### Stored data
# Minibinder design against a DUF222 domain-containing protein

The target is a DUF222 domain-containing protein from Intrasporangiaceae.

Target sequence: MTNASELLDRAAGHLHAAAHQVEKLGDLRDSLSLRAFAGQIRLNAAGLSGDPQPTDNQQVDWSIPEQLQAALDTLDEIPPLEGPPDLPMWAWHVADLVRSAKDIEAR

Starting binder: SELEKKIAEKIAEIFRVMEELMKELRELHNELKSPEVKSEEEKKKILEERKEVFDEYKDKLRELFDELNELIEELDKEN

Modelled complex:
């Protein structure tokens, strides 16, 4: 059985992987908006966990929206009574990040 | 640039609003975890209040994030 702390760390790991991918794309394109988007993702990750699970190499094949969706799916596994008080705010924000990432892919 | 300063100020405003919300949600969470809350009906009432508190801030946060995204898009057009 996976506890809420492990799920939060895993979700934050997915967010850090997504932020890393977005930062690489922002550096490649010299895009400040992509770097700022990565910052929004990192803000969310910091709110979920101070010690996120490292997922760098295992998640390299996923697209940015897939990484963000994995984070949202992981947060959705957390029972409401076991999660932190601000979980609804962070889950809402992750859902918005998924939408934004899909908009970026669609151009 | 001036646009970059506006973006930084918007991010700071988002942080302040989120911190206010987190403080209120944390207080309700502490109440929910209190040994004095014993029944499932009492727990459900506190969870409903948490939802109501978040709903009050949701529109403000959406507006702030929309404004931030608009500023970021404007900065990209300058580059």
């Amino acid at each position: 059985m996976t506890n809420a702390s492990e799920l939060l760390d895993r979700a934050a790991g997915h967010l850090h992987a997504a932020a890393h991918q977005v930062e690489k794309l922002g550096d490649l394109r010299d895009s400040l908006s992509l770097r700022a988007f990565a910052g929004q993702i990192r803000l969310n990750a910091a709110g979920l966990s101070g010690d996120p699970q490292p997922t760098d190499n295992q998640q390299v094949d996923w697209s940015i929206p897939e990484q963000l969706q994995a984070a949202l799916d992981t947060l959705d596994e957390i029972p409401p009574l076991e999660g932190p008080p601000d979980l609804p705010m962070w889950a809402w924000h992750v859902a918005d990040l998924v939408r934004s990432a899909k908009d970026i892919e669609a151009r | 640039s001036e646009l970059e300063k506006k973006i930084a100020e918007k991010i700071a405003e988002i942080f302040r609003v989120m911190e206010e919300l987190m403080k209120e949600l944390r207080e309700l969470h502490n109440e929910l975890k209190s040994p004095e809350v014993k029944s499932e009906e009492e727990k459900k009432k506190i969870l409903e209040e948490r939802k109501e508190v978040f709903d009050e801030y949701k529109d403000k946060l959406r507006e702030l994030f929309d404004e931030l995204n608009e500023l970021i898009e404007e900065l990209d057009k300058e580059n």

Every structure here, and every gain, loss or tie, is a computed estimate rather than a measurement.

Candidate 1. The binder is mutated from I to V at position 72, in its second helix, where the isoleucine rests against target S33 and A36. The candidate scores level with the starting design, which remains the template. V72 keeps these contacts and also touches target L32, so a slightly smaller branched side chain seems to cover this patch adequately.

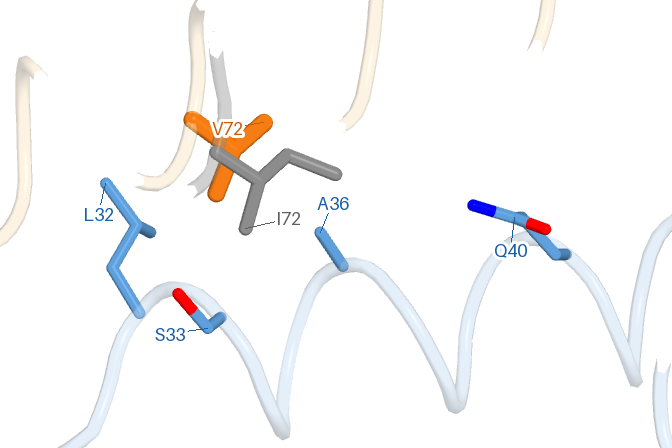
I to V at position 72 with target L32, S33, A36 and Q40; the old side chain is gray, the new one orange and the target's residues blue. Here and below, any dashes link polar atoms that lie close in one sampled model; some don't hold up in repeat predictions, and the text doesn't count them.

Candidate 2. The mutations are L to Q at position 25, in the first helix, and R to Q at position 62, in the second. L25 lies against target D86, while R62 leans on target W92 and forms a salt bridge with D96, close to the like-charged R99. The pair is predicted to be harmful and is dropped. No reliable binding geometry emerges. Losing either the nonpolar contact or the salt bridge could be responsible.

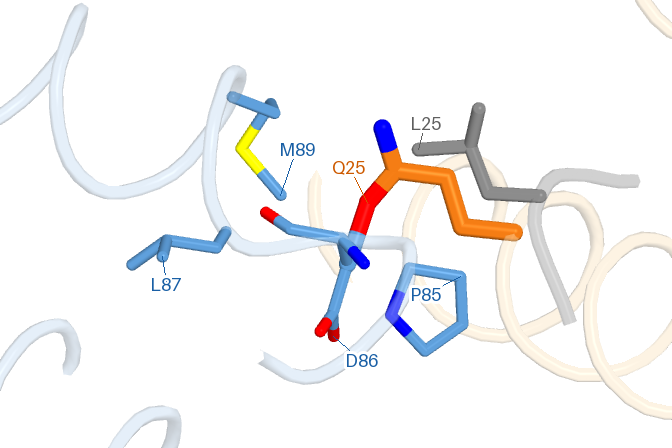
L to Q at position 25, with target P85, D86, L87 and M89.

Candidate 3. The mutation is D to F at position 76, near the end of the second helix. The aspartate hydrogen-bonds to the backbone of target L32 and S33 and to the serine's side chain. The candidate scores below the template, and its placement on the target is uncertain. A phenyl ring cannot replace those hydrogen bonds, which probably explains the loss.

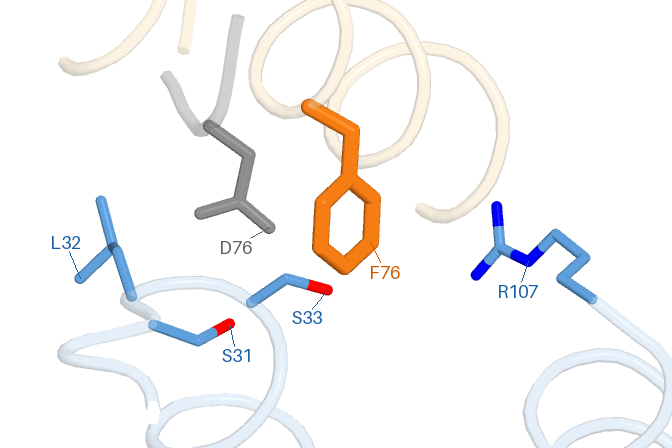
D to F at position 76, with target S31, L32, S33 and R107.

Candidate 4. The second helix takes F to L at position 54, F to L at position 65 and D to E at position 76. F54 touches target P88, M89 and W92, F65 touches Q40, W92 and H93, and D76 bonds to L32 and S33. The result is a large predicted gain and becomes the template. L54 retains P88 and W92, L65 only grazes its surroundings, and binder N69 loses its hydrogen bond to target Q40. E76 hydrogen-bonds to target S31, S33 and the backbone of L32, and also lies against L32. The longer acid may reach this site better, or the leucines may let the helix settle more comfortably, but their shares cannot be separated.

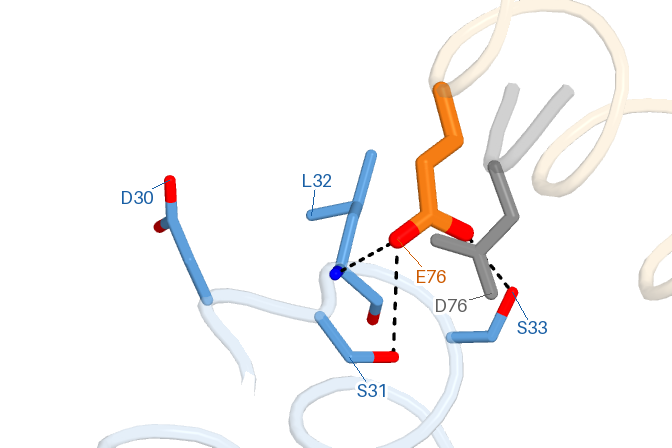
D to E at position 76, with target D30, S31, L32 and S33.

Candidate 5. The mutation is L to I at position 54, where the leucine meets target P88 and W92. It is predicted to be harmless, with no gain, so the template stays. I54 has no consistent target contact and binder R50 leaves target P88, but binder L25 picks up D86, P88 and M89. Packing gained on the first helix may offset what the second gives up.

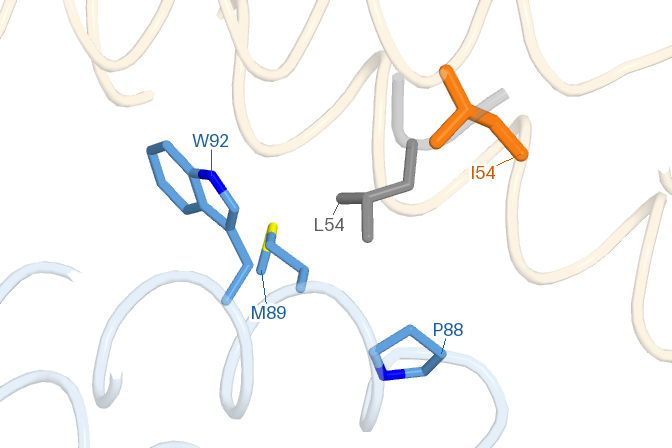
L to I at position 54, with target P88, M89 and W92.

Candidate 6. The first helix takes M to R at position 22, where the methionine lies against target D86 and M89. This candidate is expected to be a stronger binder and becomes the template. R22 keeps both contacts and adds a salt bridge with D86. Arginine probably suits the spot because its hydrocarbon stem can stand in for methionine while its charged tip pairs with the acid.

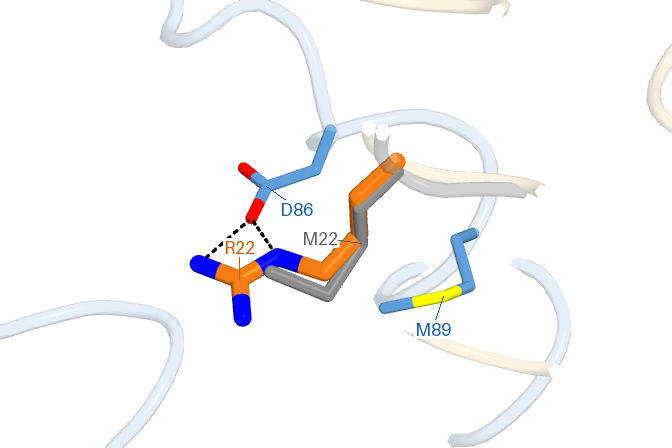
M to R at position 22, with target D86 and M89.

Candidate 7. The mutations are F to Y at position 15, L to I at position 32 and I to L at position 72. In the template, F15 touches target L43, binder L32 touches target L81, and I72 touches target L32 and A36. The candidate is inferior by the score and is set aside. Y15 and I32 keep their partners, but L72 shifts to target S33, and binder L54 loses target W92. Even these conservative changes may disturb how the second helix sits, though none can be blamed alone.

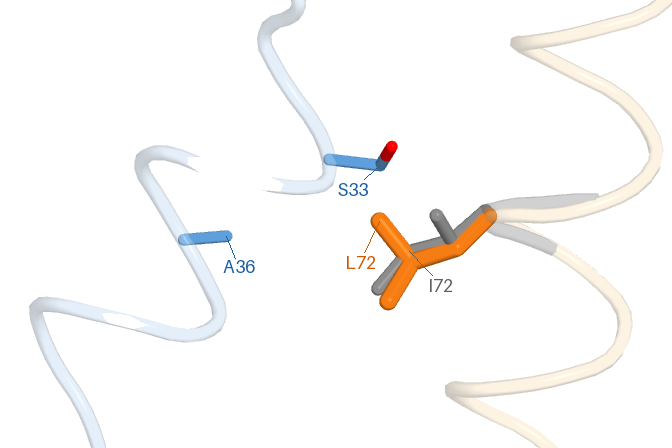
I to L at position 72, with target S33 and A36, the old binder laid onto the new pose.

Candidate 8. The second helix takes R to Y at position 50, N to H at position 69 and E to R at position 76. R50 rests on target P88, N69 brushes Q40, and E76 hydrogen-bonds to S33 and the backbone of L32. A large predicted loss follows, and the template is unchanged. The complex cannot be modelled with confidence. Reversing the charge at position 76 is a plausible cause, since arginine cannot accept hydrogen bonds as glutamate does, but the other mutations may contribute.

==

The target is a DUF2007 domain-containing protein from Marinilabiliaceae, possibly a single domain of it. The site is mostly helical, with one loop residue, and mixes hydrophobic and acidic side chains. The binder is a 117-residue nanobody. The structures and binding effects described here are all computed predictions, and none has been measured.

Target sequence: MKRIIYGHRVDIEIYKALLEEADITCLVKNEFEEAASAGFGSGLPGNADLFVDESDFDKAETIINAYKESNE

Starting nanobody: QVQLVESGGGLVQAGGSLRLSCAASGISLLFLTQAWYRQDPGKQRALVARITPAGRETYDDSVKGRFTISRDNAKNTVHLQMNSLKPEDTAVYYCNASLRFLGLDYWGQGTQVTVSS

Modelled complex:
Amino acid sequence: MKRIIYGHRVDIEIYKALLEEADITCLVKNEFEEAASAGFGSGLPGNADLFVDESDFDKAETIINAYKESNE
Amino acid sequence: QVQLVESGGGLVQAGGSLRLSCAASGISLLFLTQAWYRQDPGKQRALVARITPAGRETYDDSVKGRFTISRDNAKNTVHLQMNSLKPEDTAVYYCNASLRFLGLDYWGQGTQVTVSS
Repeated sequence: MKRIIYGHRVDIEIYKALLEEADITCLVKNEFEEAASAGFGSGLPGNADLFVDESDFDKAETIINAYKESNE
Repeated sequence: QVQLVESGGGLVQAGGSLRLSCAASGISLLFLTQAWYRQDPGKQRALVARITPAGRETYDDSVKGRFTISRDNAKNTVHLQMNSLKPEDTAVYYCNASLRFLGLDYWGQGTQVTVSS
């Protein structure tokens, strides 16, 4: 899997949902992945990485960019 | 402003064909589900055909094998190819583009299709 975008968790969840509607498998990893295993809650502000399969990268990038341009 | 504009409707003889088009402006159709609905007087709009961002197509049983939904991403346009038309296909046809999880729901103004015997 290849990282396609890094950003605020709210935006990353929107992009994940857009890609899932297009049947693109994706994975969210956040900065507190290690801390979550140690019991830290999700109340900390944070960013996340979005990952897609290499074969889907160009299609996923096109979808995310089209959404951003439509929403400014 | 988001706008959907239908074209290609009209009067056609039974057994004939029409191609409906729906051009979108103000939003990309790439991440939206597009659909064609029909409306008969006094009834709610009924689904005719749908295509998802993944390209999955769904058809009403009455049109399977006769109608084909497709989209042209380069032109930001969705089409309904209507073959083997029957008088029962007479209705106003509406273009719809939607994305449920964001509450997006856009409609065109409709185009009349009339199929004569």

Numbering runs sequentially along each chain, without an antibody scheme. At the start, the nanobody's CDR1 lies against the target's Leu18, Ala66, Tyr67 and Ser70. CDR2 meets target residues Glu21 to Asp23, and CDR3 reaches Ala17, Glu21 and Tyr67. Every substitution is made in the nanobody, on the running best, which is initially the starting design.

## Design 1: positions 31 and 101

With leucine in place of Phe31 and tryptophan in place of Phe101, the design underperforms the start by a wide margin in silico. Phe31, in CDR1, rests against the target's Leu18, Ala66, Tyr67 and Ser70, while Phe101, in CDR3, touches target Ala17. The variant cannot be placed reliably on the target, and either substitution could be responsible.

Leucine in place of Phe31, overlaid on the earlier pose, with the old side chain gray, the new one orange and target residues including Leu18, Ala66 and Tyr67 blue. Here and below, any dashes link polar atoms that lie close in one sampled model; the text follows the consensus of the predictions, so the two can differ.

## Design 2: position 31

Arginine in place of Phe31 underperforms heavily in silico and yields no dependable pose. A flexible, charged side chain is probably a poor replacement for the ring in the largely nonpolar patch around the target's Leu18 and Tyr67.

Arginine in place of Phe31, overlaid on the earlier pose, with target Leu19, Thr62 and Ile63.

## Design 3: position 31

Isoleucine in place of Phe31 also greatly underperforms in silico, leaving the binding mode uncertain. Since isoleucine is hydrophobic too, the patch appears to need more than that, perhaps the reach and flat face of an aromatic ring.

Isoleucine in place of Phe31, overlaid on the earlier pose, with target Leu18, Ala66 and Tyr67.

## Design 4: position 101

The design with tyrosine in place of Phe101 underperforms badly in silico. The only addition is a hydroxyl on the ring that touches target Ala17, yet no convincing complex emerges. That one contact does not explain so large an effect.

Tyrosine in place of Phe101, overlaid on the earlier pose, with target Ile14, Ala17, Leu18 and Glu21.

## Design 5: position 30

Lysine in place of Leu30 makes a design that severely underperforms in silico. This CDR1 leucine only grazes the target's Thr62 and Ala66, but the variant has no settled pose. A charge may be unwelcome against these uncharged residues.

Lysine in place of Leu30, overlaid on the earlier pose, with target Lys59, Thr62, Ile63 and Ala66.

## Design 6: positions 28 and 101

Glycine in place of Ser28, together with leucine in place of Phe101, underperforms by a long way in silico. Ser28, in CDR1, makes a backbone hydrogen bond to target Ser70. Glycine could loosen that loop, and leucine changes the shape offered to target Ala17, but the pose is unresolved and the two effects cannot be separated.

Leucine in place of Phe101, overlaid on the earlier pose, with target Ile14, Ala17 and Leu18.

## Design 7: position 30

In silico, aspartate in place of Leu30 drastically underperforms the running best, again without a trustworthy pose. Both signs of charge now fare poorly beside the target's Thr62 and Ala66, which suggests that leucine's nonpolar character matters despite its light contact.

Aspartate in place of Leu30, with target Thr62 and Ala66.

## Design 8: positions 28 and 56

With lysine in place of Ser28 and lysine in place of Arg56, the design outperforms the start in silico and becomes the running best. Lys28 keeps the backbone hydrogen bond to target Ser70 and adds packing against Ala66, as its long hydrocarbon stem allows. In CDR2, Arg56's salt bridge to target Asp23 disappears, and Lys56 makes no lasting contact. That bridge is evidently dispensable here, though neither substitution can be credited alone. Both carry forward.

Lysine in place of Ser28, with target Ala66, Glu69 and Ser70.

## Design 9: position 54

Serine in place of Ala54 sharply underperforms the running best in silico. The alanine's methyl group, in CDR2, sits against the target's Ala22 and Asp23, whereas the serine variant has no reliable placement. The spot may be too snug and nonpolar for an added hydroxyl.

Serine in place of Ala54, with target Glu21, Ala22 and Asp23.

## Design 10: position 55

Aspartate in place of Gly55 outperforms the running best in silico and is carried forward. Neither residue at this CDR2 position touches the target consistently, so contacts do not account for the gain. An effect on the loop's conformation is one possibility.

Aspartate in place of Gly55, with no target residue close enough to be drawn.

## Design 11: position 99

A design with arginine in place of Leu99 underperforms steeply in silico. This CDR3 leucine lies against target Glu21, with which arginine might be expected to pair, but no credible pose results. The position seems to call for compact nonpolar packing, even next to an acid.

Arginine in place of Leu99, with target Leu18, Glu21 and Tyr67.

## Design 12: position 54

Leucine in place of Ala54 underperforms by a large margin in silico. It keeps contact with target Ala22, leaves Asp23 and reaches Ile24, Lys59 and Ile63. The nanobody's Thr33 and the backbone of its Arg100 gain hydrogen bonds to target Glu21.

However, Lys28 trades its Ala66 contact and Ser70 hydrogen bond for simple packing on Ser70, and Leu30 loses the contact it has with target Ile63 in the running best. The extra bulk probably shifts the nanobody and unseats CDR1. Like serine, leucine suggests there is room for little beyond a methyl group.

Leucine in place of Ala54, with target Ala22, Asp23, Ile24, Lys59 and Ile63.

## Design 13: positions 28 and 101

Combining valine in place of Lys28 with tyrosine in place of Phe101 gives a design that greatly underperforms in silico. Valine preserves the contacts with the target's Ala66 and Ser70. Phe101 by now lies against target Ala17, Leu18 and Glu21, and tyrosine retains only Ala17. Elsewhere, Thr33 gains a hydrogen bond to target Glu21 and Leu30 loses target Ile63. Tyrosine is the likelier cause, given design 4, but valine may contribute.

### Exercise objective
Range to copy from the records above: the line containing "I to V at position 72 with" to the line containing "L to Q at position 25, with", both included. Output those lines exactly and only those, skipping pictures.

### Expected answer
I to V at position 72 with target L32, S33, A36 and Q40; the old side chain is gray, the new one orange and the target's residues blue. Here and below, any dashes link polar atoms that lie close in one sampled model; some don't hold up in repeat predictions, and the text doesn't count them.

Candidate 2. The mutations are L to Q at position 25, in the first helix, and R to Q at position 62, in the second. L25 lies against target D86, while R62 leans on target W92 and forms a salt bridge with D96, close to the like-charged R99. The pair is predicted to be harmful and is dropped. No reliable binding geometry emerges. Losing either the nonpolar contact or the salt bridge could be responsible.

L to Q at position 25, with target P85, D86, L87 and M89.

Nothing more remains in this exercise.